Usefulness of Dermatoscopy for the Preoperative Assessment of the Histopathologic Aggressiveness of Basal Cell Carcinoma.

Ann Dermatol

Department of Dermatology, Pusan National University School of Medicine, Busan, Korea. ; Biomedical Research Institute, Pusan National University Hospital, Busan, Korea.

Published: December 2015

Background: Limited information is available regarding dermatoscopic differences between non-aggressive and aggressive types of basal cell carcinoma (BCC).

Objective: To investigate dermatoscopic differences between non-aggressive and aggressive types.

Methods: We evaluated 145 histopathologically confirmed BCCs from 141 patients. Histopathologic types and aggressiveness from 4 mm punch biopsy and their dermatoscopic findings were evaluated. We assessed the statistical significance of dermatoscopic differences between non-aggressive and aggressive types. To objectively predict aggressiveness, we created a "dermatoscopic index of BCC aggressiveness" in which 1 point was added and subtracted for each dermatoscopic finding significantly higher in aggressive and non-aggressive types, respectively.

Results: Large blue-gray ovoid nests were found more frequently in non-aggressive type than aggressive one (85/105 [80.9%] vs. 21/40 [52.5%], p=0.001). Compared to non-aggressive type, aggressive type had more multiple blue-gray globules (29/40 [72.5%] vs. 57/105 [54.3%], p=0.046), arborizing telangiectasia (29/40 [72.5%] vs. 48/105 [45.7%], p=0.004), and concentric structure (11/40 [27.5%] vs. 12/105 [11.4%], p=0.018). Regarding dermatoscopic index, cases of aggressive type with a score of 1 were most common (n=18, 45.0%), followed by a score of 2 (n=14, 35.0%). Limited number of aggressive type of BCCs and the effect of width on the determination of histopathologic aggressiveness.

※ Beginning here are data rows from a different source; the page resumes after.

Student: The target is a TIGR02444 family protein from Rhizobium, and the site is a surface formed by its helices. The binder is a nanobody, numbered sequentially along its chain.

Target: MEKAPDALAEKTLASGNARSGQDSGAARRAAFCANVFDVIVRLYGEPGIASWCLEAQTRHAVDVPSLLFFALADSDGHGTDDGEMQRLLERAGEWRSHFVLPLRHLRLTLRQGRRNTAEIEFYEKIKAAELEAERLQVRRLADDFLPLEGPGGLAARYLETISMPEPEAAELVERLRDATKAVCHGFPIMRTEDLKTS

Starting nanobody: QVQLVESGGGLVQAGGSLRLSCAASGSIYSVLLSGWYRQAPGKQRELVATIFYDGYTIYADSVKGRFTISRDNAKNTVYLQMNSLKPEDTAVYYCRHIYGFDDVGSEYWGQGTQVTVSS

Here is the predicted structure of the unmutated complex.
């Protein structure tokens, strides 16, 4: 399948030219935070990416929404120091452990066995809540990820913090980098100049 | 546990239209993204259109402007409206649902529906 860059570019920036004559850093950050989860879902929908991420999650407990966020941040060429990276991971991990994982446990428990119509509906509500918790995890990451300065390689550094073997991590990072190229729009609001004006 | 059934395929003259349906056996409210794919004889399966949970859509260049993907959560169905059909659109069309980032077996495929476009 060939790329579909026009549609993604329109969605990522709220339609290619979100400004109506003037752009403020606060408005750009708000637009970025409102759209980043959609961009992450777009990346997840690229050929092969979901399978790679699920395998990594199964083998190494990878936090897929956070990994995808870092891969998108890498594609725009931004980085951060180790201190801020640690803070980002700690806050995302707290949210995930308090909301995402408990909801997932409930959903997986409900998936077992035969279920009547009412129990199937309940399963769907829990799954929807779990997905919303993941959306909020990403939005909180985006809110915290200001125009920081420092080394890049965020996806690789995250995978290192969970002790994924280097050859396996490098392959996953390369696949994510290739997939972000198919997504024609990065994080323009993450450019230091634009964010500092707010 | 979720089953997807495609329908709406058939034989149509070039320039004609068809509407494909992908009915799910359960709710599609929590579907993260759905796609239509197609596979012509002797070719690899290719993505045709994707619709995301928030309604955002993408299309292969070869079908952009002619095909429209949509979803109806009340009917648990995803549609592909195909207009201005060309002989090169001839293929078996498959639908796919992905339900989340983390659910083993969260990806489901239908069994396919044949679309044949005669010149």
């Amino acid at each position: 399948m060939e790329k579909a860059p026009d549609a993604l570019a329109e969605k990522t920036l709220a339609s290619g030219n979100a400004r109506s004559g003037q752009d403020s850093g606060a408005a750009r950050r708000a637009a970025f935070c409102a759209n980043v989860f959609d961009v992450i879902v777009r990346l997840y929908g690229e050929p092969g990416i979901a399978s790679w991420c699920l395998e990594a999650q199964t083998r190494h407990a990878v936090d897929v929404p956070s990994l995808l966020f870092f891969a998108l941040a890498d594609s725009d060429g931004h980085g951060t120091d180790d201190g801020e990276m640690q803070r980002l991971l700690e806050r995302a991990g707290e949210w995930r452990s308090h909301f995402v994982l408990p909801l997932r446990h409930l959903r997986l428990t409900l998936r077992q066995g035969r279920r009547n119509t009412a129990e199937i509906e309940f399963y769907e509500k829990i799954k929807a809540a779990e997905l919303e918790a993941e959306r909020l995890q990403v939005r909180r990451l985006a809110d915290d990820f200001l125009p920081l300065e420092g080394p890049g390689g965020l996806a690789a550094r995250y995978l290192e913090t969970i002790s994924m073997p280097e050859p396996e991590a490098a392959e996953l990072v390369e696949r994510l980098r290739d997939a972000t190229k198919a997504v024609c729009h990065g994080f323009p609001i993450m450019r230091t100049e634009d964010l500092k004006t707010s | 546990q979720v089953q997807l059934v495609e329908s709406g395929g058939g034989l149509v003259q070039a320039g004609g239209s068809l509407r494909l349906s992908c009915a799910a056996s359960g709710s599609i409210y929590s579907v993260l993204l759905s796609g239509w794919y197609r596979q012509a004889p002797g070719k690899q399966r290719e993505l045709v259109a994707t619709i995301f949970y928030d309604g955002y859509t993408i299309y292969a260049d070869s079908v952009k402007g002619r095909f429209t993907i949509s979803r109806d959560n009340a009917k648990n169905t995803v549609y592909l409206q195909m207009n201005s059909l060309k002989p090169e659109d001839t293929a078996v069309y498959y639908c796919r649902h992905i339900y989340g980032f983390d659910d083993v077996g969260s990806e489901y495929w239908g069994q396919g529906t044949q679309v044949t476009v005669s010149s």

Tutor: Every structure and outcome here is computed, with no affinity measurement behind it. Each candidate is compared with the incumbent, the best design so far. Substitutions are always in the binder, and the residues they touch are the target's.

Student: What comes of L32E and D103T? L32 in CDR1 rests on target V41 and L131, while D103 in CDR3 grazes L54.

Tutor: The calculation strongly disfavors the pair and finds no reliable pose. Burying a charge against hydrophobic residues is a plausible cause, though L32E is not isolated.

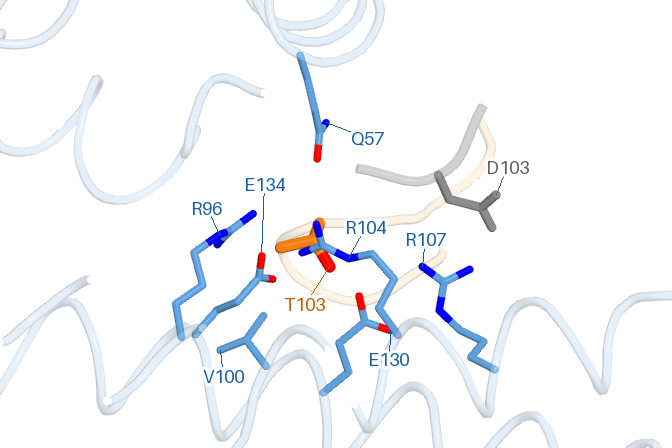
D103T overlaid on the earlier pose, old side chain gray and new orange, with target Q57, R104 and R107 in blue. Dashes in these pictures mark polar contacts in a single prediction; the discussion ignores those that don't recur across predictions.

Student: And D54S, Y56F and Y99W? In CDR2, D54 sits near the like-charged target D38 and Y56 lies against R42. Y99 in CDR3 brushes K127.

Conclusion: Aggressive type BCCs more often exhibited multiple blue-gray globules, arborizing telangiectasia, and concentric structure, while the non-aggressive type exhibited large blue-gray ovoid nests more frequently. Score exceeding 2 on the dermoscopic index can be screening criteria for aggressiveness. These dermatoscopic features and dermoscopic index could be useful for assessing aggressiveness of BCCs before surgery.